Provided information Block Start

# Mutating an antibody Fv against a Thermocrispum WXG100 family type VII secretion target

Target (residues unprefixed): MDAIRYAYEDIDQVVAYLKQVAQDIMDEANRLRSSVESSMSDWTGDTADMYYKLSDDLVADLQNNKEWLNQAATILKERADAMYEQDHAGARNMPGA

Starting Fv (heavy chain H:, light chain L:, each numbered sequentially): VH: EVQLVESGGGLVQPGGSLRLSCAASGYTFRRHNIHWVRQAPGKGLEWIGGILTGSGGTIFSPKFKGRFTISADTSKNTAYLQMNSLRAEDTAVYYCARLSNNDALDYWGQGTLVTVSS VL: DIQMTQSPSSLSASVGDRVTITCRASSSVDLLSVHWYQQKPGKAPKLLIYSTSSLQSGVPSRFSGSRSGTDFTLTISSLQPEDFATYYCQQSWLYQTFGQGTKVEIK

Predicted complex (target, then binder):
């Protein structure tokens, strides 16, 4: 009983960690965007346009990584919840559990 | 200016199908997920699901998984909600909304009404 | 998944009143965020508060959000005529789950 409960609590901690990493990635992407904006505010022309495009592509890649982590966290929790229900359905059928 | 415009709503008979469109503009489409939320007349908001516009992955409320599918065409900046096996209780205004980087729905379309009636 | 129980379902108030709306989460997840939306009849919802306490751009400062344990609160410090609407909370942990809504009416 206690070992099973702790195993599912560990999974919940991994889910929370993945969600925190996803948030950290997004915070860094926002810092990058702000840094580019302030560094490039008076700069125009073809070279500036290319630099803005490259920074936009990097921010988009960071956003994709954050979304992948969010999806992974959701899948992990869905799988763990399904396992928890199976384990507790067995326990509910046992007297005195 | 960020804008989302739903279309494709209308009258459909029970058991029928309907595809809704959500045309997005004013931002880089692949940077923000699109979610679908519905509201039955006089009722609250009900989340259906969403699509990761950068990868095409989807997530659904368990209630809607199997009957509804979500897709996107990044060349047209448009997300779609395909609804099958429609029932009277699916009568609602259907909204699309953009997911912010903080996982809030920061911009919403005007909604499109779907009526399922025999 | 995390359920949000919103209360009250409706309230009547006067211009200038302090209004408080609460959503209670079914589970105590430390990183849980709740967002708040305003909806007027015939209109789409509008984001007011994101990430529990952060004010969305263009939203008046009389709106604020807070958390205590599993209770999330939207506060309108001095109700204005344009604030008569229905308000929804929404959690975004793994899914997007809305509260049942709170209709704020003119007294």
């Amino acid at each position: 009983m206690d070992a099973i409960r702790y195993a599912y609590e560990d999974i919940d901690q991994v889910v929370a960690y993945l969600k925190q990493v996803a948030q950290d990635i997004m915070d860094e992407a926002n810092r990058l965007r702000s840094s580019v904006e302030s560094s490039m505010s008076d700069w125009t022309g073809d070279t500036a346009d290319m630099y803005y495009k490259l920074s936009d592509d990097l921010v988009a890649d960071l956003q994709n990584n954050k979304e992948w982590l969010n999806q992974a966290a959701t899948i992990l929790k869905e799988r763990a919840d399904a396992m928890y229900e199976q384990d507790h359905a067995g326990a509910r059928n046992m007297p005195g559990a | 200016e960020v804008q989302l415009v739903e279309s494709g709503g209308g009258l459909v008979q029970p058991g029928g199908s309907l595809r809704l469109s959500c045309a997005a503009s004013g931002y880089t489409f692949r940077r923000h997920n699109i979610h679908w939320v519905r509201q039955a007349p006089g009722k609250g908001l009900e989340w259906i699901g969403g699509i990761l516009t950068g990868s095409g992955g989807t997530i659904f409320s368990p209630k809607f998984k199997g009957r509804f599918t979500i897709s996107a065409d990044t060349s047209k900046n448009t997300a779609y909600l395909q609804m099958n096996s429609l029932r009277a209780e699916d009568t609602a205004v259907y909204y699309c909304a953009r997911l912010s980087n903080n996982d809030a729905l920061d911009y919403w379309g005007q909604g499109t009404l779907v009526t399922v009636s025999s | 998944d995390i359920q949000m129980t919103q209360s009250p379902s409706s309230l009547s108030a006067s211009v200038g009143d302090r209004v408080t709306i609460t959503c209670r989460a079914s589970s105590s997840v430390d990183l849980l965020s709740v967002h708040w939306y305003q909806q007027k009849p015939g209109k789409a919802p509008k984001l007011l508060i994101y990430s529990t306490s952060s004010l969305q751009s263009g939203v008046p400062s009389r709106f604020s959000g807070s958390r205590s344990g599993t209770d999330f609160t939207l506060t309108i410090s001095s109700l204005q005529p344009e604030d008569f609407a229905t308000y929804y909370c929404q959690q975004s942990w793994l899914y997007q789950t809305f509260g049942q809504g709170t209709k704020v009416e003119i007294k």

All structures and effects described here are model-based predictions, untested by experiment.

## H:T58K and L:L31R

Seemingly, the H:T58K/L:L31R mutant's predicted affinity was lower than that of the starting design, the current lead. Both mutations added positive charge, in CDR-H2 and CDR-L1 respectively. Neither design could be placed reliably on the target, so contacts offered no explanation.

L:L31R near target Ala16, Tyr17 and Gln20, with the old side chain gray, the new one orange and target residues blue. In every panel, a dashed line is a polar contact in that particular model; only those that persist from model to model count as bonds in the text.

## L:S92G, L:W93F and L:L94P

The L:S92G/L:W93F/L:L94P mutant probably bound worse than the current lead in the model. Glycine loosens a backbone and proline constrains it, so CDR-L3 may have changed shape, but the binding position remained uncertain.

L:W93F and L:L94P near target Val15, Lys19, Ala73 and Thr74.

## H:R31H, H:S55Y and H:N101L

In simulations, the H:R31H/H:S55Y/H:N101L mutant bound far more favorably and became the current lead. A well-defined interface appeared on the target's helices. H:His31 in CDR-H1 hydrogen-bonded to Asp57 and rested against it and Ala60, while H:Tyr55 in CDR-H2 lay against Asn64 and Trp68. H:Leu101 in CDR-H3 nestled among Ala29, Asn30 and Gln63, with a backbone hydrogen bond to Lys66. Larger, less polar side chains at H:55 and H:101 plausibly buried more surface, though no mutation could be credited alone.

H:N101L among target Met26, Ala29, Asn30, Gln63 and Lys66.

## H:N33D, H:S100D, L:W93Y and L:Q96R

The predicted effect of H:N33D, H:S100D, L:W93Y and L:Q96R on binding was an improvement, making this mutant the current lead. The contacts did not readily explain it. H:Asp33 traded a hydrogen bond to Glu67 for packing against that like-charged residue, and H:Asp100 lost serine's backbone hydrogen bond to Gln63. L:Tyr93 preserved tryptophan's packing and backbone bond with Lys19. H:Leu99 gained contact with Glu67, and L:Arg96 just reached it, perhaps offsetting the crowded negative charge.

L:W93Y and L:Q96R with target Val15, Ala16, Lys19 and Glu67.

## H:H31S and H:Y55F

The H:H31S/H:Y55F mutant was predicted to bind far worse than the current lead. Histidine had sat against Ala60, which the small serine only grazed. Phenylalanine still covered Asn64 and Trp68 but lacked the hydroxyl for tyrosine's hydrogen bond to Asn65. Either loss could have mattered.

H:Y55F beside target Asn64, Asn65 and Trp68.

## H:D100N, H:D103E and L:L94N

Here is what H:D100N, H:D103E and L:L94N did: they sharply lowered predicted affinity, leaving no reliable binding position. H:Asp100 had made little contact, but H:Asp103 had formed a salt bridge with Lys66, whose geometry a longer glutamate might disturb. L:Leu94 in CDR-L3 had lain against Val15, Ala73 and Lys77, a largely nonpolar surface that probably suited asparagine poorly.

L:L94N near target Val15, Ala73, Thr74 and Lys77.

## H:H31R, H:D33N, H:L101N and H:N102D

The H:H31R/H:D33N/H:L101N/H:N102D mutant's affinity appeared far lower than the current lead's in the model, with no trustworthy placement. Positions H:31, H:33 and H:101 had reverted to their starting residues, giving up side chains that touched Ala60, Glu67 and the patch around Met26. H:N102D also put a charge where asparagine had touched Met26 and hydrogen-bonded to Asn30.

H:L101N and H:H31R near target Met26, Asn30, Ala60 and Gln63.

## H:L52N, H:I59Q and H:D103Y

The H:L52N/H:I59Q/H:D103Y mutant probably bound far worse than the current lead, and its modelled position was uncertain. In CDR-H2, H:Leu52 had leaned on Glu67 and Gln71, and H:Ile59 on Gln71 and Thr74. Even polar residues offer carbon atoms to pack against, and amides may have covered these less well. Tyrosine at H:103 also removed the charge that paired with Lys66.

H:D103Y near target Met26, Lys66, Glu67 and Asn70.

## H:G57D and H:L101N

Provided information Block End

Problem |
Whatever else the listing above holds, retype exactly only the lines from the one containing "All structures and" to the one containing "## H:T58K and L:L31R", both ends kept.

Exercise solution |
All structures and effects described here are model-based predictions, untested by experiment.

## H:T58K and L:L31R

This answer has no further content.